Ian FREISLICH wrote:
> "Mark Smith" wrote:
>
>>>-----Original Message-----
>>>From: exim-users-bounces@???
>>>[mailto:exim-users-bounces@exim.org] On Behalf Of Ian FREISLICH
>>>Sent: 28 October 2005 09:10
>>>To: exim-users@???
>>>Subject: Re: [exim] Spam block idea:
>>>
>>>
>>>Drop in the rcpt ACL would just 5xx that recipient, but
>>>not the entire mail and the sending MTA (if it's an MTA) will
>>>retry later with the good recipients.
>>>
>>
>>That isn't the case.

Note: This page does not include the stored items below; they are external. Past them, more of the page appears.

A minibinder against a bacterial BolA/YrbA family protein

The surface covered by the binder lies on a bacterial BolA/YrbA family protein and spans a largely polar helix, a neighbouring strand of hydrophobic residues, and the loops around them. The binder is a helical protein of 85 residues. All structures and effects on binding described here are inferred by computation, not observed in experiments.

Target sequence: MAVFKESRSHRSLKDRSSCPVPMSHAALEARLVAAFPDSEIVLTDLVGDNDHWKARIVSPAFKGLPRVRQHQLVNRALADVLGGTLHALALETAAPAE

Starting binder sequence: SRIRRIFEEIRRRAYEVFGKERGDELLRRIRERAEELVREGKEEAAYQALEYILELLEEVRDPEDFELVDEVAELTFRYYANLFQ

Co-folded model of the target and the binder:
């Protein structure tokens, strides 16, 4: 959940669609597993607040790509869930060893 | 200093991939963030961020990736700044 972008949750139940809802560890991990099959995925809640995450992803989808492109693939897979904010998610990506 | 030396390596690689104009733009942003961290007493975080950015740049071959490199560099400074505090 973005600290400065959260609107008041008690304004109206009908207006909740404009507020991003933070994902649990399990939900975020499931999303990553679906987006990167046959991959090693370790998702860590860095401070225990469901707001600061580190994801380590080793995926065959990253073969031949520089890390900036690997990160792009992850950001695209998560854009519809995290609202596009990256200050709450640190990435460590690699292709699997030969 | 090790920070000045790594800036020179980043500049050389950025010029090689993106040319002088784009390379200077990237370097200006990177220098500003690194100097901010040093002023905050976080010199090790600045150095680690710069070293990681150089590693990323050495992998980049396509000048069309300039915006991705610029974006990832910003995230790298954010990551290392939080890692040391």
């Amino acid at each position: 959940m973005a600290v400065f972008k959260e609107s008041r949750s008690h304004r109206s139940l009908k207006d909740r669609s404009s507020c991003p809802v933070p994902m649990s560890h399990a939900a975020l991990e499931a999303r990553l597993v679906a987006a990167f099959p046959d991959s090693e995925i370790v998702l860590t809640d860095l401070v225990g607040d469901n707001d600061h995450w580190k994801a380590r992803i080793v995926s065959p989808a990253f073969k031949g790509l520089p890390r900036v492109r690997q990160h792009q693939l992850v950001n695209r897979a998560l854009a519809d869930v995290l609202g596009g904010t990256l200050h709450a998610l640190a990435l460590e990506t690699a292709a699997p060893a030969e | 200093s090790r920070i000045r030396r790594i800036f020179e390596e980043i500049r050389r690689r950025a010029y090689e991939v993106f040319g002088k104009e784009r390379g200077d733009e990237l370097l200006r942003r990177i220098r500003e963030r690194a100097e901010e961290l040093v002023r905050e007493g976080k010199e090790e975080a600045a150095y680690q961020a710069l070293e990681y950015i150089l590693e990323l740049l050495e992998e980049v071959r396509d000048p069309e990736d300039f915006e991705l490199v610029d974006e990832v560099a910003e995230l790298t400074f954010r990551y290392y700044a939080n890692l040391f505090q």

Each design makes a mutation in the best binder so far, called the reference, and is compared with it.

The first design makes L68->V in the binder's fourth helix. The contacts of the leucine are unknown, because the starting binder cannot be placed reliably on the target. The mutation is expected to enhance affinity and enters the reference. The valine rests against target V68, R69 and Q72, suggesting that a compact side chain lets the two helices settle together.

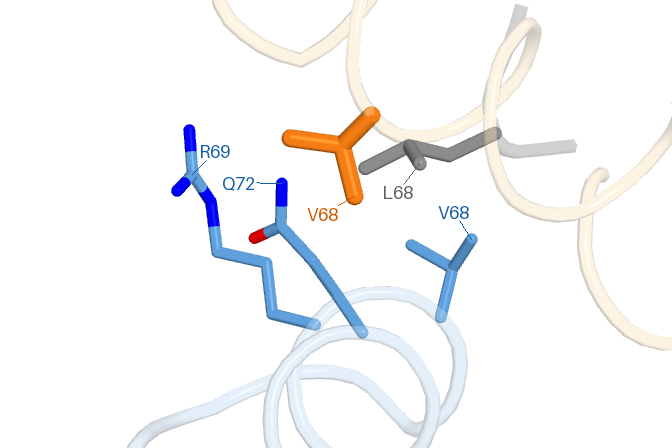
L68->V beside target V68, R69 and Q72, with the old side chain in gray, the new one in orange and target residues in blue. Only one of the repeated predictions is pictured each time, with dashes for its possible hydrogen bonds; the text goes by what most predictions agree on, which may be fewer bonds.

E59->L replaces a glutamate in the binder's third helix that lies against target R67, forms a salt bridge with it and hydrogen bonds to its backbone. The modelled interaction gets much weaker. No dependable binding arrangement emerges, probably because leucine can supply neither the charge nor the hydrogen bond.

Drop immediately terminates the entire transaction,
>>before the data ACL is even reached.
>
>
> So lets examine the case:
>
> recepients 'a', 'b', 'c' and "fake" 'd'.
>
> HELO ...
> 220
> MAIL FROM:...
> 250
> RCPT TO:<a>
> 250
> RCPT TO:<d>
> 550
> Connection closed by foreign host.
>
> Does the remote side give up on recipients 'b' and 'c' or does it establish
> a new connection some time later and try them as well as 'a'?
>
> RFC2821 (3.9) implies that it will retry:
> SMTP clients that experience a connection close, reset, or
> other communications failure due to circumstances not under
> their control (in violation of the intent of this specification
> but sometimes unavoidable) SHOULD, to maintain the robustness
> of the mail system, treat the mail transaction as if a 451
> response had been received and act accordingly.
>
> Hence "remember that a fake address was a recipient and use deny
> or drop in your pre-data ACL". That way you kill the whole mail,
> not just one recipient.
>
> Ian
>
> --
> Ian Freislich
>
Interesting thread. Might I ask, what is the likely effect (if any)
when one's Exim is configured to neither advertise nor accept 'pipelining'?